**Aim of the exercise**
Exactly as written, retype the lines that run from the line holding "With L:L94S, predicted" through the end of the records below. Do not include pictures.

[Items from a dataset]
::::::::::

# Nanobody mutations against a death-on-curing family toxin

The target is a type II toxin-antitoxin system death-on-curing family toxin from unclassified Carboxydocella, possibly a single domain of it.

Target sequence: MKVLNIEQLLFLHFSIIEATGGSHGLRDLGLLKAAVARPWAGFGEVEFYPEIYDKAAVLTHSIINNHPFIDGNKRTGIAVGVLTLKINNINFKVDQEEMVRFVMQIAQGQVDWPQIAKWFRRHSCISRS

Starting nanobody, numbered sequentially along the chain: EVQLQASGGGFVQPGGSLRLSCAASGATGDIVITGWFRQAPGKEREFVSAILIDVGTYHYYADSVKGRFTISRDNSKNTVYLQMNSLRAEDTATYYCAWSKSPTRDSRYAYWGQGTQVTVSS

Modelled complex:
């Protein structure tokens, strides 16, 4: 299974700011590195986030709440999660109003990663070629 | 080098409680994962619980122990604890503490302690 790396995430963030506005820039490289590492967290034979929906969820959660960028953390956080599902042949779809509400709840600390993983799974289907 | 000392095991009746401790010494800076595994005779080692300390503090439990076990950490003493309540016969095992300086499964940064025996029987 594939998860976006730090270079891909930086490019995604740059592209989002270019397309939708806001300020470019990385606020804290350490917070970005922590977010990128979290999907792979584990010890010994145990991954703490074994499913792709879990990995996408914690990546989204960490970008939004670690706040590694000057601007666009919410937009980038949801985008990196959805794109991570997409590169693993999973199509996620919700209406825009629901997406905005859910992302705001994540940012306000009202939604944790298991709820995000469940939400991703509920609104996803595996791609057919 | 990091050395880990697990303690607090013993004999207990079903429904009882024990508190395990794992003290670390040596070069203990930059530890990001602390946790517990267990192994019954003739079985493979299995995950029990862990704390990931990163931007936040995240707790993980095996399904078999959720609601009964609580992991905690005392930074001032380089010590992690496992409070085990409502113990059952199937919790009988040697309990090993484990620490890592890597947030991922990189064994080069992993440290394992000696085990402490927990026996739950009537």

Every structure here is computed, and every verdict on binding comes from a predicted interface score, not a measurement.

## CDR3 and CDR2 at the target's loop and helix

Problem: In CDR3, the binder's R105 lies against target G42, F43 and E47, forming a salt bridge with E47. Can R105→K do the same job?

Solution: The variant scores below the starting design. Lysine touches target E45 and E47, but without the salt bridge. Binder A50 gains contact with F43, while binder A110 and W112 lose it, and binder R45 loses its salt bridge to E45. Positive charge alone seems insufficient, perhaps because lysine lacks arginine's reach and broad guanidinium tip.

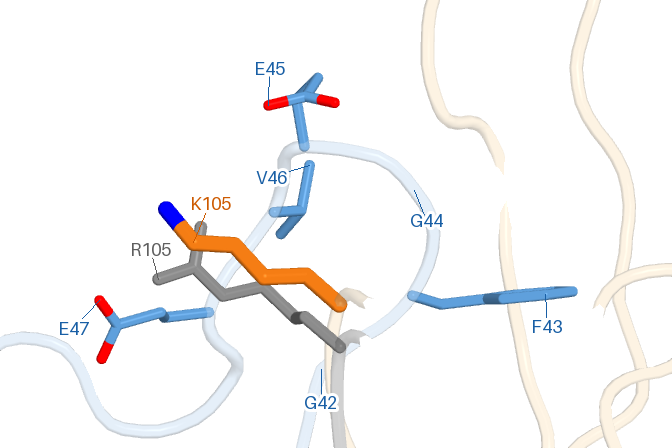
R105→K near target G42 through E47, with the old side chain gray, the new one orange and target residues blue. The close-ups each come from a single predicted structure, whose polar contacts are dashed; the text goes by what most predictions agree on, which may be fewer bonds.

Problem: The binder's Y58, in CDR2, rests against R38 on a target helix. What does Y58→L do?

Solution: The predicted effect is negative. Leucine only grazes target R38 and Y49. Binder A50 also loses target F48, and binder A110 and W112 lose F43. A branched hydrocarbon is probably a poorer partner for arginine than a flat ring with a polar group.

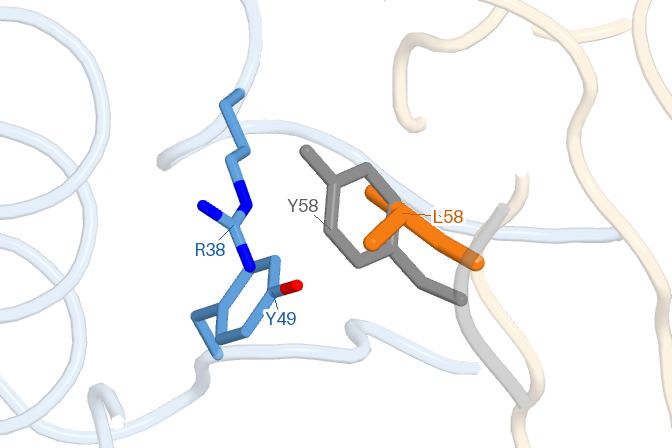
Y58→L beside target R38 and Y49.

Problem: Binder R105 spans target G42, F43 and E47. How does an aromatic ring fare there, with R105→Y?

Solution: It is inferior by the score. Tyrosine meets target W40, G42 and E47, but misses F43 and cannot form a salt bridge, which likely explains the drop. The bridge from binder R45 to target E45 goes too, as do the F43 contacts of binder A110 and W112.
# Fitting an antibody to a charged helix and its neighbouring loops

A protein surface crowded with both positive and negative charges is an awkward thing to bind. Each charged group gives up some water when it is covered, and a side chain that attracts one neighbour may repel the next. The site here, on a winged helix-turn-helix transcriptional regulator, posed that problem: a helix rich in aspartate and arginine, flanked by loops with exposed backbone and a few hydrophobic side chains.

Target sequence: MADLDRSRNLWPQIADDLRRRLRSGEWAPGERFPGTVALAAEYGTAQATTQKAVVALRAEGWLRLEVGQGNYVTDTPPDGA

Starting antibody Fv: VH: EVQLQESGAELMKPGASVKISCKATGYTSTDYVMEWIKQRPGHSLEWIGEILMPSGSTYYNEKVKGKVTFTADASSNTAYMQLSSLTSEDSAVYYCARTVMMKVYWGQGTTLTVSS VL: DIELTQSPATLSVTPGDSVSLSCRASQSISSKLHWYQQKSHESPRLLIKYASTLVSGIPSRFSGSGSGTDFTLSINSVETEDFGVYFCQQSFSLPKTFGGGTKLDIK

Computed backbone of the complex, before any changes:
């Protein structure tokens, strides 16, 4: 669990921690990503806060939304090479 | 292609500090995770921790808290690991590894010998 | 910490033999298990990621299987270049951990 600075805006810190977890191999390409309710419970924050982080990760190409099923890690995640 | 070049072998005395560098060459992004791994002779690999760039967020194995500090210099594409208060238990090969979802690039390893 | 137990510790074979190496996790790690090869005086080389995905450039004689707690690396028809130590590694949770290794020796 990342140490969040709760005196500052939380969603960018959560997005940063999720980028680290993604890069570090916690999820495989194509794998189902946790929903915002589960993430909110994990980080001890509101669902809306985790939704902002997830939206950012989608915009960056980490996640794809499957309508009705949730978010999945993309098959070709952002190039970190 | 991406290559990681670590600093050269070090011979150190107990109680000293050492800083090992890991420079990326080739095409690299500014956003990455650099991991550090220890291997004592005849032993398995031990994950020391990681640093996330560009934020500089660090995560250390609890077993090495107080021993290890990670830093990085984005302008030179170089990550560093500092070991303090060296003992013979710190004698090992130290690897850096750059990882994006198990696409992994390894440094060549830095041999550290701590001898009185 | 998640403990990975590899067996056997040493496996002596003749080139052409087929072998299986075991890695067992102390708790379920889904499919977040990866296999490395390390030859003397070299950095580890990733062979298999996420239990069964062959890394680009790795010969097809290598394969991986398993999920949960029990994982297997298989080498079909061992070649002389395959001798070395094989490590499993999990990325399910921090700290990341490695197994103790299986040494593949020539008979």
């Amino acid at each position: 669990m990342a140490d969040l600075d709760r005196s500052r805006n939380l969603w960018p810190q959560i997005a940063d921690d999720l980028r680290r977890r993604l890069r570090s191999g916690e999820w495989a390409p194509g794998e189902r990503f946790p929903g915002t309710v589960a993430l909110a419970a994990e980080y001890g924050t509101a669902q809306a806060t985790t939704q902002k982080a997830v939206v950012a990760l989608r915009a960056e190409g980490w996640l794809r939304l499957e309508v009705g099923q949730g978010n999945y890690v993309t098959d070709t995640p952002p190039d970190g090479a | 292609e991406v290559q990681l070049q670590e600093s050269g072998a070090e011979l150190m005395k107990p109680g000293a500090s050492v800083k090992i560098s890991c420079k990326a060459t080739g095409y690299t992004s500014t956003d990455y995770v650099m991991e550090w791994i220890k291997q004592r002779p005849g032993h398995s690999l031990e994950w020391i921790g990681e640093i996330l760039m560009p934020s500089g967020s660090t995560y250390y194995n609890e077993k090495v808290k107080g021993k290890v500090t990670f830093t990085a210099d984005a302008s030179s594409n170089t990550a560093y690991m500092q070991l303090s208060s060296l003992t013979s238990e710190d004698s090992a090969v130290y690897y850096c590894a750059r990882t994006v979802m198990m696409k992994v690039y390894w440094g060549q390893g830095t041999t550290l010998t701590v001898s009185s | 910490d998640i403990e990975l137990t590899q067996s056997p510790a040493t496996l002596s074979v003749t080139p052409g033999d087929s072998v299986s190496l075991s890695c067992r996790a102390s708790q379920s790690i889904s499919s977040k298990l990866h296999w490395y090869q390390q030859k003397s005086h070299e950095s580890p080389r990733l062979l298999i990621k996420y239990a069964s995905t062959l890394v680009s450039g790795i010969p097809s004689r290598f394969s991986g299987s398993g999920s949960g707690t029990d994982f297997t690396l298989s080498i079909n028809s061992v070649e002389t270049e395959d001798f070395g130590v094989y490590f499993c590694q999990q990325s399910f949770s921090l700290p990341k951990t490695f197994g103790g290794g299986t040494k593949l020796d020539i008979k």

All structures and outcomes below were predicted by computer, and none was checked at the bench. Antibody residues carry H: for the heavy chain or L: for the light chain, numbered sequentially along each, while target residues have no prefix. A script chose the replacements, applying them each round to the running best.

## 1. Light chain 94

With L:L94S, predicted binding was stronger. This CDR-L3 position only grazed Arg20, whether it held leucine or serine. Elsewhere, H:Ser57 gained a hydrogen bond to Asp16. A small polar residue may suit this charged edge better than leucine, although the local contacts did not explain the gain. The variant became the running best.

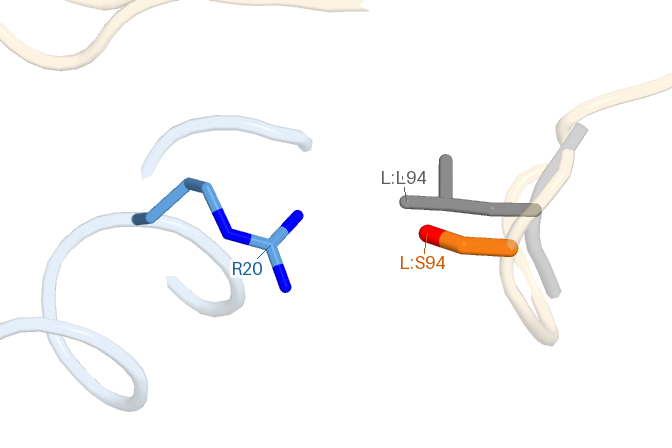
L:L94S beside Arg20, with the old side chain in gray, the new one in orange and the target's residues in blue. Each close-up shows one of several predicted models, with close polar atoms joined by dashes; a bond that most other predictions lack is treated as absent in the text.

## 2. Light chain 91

::::::::::

**Problem solution**
With L:L94S, predicted binding was stronger. This CDR-L3 position only grazed Arg20, whether it held leucine or serine. Elsewhere, H:Ser57 gained a hydrogen bond to Asp16. A small polar residue may suit this charged edge better than leucine, although the local contacts did not explain the gain. The variant became the running best.

L:L94S beside Arg20, with the old side chain in gray, the new one in orange and the target's residues in blue. Each close-up shows one of several predicted models, with close polar atoms joined by dashes; a bond that most other predictions lack is treated as absent in the text.

## 2. Light chain 91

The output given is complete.